_Input_
_ _ _

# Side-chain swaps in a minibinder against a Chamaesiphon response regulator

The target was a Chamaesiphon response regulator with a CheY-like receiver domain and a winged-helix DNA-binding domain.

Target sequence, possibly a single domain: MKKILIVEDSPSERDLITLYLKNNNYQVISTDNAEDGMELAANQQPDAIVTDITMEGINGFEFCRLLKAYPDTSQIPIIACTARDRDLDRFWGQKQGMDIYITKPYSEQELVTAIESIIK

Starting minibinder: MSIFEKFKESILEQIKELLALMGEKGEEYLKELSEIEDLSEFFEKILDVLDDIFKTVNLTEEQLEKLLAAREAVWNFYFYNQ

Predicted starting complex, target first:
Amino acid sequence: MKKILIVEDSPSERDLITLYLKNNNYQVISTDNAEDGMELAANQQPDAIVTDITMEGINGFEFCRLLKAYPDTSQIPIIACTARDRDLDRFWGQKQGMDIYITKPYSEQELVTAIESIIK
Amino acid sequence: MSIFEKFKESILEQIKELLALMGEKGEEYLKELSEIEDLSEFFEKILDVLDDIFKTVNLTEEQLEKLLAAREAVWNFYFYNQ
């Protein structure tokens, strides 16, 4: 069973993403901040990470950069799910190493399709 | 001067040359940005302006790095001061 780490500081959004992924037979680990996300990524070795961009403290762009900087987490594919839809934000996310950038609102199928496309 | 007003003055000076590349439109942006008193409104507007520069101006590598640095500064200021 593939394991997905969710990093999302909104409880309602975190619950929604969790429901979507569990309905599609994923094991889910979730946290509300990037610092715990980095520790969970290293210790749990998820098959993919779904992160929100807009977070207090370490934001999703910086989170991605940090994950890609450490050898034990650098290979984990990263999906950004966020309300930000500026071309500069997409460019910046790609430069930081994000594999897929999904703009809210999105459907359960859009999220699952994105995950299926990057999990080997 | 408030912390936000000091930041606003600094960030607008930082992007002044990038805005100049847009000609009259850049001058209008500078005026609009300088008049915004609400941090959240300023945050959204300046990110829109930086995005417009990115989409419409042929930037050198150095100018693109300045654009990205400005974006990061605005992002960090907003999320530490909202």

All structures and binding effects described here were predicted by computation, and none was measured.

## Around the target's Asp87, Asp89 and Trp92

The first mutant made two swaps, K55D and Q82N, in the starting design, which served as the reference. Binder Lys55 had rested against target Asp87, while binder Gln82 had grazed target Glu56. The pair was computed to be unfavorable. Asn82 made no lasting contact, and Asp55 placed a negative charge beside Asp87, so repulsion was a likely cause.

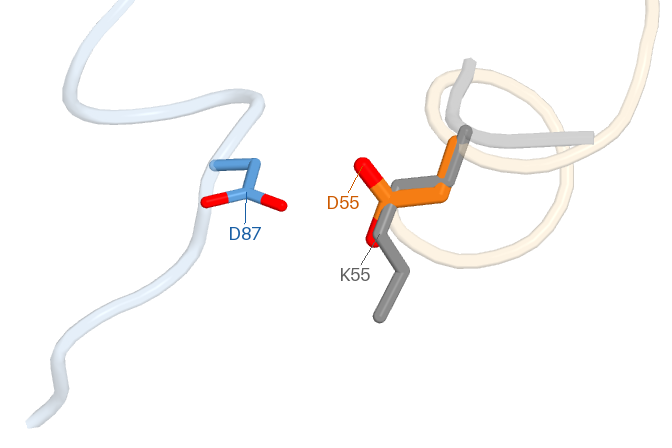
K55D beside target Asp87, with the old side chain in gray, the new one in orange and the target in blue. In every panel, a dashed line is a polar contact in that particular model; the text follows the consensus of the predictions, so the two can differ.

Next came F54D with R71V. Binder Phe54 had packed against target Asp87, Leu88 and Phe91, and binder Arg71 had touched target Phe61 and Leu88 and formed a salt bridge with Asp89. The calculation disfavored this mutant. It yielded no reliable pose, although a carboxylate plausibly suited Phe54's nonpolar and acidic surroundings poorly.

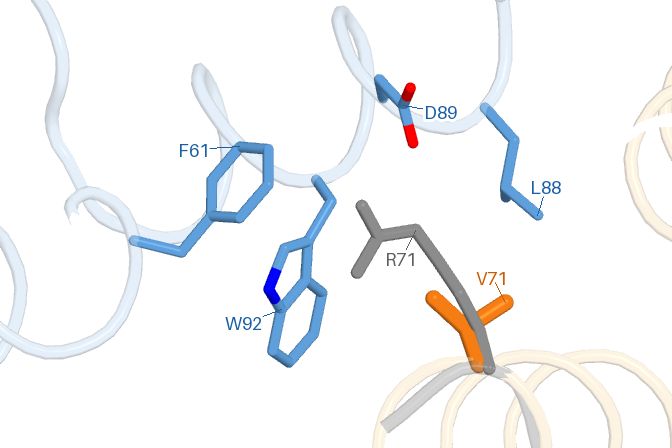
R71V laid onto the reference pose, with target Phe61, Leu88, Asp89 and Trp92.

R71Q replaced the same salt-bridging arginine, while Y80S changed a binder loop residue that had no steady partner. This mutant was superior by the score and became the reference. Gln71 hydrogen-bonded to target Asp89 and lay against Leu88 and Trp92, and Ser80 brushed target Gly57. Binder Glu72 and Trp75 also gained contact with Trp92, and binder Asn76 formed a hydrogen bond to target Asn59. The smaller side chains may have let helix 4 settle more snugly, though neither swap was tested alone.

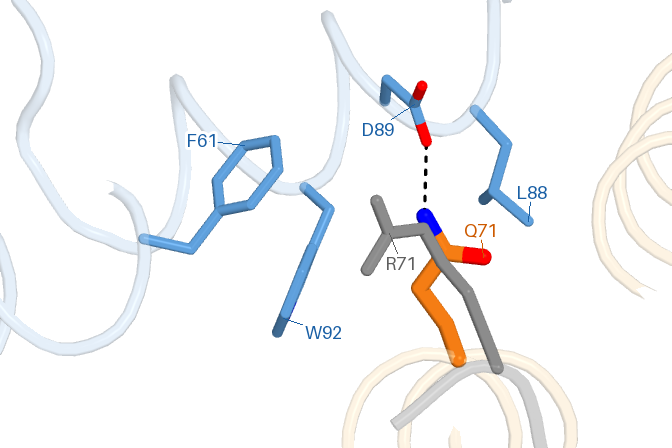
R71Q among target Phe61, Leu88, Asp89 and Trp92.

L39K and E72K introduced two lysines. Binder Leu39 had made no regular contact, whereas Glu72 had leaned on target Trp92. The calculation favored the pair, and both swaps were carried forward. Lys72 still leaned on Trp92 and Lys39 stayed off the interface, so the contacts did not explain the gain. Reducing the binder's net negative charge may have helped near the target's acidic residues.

_ _ _

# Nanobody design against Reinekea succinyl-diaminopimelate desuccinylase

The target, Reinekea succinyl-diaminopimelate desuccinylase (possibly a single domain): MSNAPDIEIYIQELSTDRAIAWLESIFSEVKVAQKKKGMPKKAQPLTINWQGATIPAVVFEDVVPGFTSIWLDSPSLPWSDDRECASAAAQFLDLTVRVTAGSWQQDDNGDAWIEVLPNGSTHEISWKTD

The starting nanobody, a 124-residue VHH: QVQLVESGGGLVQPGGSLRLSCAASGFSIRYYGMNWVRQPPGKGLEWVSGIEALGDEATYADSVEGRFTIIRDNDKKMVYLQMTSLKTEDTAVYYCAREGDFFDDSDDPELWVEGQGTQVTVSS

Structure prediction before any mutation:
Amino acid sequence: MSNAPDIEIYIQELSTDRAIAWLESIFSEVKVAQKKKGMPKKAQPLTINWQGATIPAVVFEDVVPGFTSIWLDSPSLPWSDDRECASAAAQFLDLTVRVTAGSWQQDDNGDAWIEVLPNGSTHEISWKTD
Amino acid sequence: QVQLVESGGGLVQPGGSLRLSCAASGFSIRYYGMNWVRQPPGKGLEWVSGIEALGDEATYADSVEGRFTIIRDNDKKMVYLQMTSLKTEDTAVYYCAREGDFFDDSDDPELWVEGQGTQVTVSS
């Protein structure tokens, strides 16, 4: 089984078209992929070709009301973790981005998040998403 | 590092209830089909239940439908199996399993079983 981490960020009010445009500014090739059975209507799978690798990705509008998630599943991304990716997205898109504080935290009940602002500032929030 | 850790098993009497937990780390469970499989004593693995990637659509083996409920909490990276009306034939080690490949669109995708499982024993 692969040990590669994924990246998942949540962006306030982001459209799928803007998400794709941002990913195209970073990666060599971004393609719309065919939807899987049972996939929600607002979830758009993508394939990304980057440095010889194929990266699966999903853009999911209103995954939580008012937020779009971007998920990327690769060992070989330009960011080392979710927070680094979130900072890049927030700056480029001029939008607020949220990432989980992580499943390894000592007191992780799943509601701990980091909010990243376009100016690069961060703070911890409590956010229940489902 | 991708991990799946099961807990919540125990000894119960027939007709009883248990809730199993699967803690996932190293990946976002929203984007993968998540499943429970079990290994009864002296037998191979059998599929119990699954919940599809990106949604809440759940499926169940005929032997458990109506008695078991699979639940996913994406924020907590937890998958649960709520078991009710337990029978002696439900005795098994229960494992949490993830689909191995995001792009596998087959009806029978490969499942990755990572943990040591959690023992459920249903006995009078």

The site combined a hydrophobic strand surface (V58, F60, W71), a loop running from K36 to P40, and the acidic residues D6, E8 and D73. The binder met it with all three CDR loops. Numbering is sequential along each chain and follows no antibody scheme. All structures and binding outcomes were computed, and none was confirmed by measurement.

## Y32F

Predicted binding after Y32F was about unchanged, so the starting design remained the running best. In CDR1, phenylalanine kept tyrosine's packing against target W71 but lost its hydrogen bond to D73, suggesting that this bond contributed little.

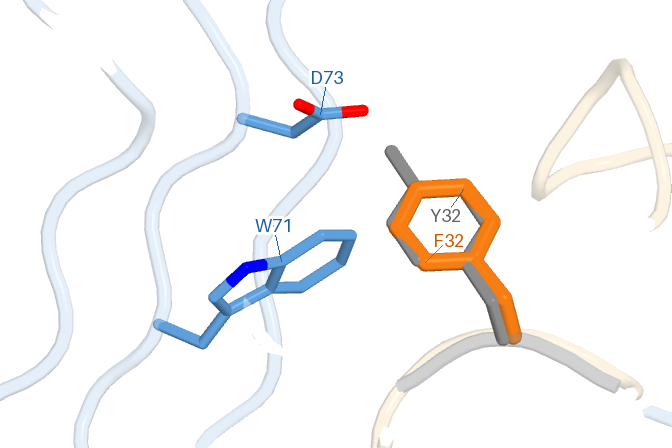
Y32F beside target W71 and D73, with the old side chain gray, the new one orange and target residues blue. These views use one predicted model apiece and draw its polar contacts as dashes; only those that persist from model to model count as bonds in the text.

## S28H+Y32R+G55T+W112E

_ _ _

_Problem statement_
Which lines above include the string "structures"? Show them.

_Written answer_
All structures and binding effects described here were predicted by computation, and none was measured.
The site combined a hydrophobic strand surface (V58, F60, W71), a loop running from K36 to P40, and the acidic residues D6, E8 and D73. The binder met it with all three CDR loops. Numbering is sequential along each chain and follows no antibody scheme. All structures and binding outcomes were computed, and none was confirmed by measurement.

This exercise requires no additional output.